The new $803 million US 181 Harbor Bridge is 3,295 feet long between the transition piers and has a center span length of 1,661 feet. The structural profile includes 698 precast concrete box girders, 84 delta frames and 76 pairs of permanent stay cables. Drivers will get three lanes in each direction with a median barrier, shoulders, and a bicycle and pedestrian shared-use path. Larger ships will now be able to enter the Port of Corpus Christi with the new bridge’s 205 feet of clearance.

The structure, billed by its developer Flatiron/Dragados as the longest concrete segmental cable-stayed bridge in North America, required a collective 10 million man-hours to complete. The concrete placement for the main span closure happened in February, marking the official completion of the bridge deck.

The final work completed in the previous weeks included installing stay cable fire protection, traffic barriers and rails and pedestrian fencing. The temporary steel towers beneath the bridge’s back spans will be repositioned this summer to stage demolition for the old Harbor Bridge.

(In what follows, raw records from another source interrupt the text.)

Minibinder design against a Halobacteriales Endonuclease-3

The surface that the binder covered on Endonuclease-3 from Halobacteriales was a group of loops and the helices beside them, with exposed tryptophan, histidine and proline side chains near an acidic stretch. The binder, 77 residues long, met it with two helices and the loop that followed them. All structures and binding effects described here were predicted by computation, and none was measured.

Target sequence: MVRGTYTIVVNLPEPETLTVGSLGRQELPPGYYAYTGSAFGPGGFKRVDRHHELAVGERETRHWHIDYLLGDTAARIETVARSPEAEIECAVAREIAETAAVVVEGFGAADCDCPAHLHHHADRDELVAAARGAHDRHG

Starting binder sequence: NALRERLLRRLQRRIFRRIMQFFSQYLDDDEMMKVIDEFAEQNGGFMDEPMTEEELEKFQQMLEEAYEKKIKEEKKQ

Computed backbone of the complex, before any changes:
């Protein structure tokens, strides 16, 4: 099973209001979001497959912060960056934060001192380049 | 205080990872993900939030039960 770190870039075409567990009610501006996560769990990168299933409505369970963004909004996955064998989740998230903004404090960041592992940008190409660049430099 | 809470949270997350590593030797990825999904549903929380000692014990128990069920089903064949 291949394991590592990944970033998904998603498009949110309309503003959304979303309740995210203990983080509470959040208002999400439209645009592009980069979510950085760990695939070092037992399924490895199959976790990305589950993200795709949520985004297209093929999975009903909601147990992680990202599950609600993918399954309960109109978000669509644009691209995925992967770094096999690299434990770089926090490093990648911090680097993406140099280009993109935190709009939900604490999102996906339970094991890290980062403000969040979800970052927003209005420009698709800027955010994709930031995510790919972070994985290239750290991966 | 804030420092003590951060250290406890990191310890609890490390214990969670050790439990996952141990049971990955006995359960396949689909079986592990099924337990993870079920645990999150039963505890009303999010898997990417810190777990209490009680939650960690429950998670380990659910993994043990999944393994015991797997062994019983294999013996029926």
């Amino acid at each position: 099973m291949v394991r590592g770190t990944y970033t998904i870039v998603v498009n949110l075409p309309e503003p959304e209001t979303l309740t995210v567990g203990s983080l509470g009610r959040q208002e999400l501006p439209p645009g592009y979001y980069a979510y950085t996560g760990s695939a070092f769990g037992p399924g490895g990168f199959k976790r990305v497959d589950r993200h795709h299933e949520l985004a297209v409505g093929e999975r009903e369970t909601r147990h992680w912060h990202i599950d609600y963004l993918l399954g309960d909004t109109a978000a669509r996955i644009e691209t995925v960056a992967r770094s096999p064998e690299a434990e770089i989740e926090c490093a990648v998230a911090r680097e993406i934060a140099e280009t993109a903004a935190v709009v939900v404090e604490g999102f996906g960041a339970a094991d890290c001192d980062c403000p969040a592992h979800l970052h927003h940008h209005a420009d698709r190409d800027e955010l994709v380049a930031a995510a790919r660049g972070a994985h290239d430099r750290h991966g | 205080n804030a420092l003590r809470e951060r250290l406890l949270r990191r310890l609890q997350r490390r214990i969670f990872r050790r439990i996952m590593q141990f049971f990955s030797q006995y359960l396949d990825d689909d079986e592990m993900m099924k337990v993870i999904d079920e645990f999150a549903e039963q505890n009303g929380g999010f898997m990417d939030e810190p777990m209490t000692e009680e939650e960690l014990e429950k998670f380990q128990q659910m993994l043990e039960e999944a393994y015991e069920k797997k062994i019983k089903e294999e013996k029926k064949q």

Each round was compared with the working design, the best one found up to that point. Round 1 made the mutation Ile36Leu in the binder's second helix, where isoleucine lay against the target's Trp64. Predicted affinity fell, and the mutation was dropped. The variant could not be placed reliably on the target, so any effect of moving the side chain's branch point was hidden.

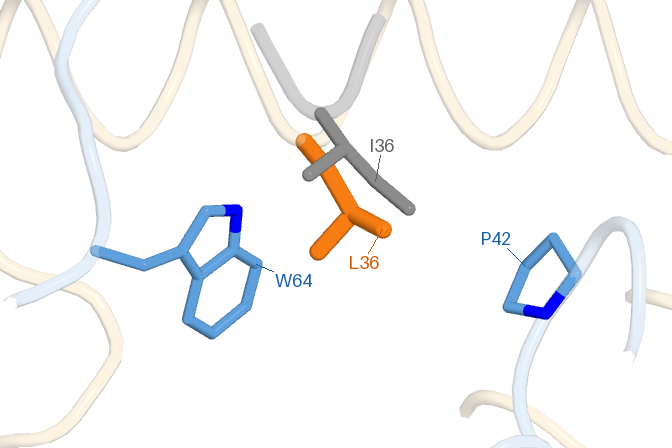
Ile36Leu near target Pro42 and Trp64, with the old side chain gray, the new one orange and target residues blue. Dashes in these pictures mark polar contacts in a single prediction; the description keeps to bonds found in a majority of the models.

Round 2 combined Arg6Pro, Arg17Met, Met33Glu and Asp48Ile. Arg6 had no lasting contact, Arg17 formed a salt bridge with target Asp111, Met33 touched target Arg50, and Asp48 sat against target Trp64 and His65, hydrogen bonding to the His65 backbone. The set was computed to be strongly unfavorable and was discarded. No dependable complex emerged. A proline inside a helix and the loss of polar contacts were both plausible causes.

According to TxDOT, the decision to replace the old Harbor Bridge, which was built in the 1950s, included many factors, such as the old bridge’s lack of shoulders, steep grade, a high accident rate and an outdated 138 feet of navigational clearance.

Work on the bridge was halted for a time in the summer of 2022, when TxDOT issued a notice of default to Flatiron/Dragados over design flaws including deficiencies in the footing caps that could lead to collapse under certain load conditions. The developer ultimately agreed to make changes at its own expense.

Flatiron/Dragados took over as the bridge’s developer in August 2020, when the former contractor FIGG Design Group was removed after the company was partly blamed for the fatal collapse of a pedestrian bridge being built at Florida International University.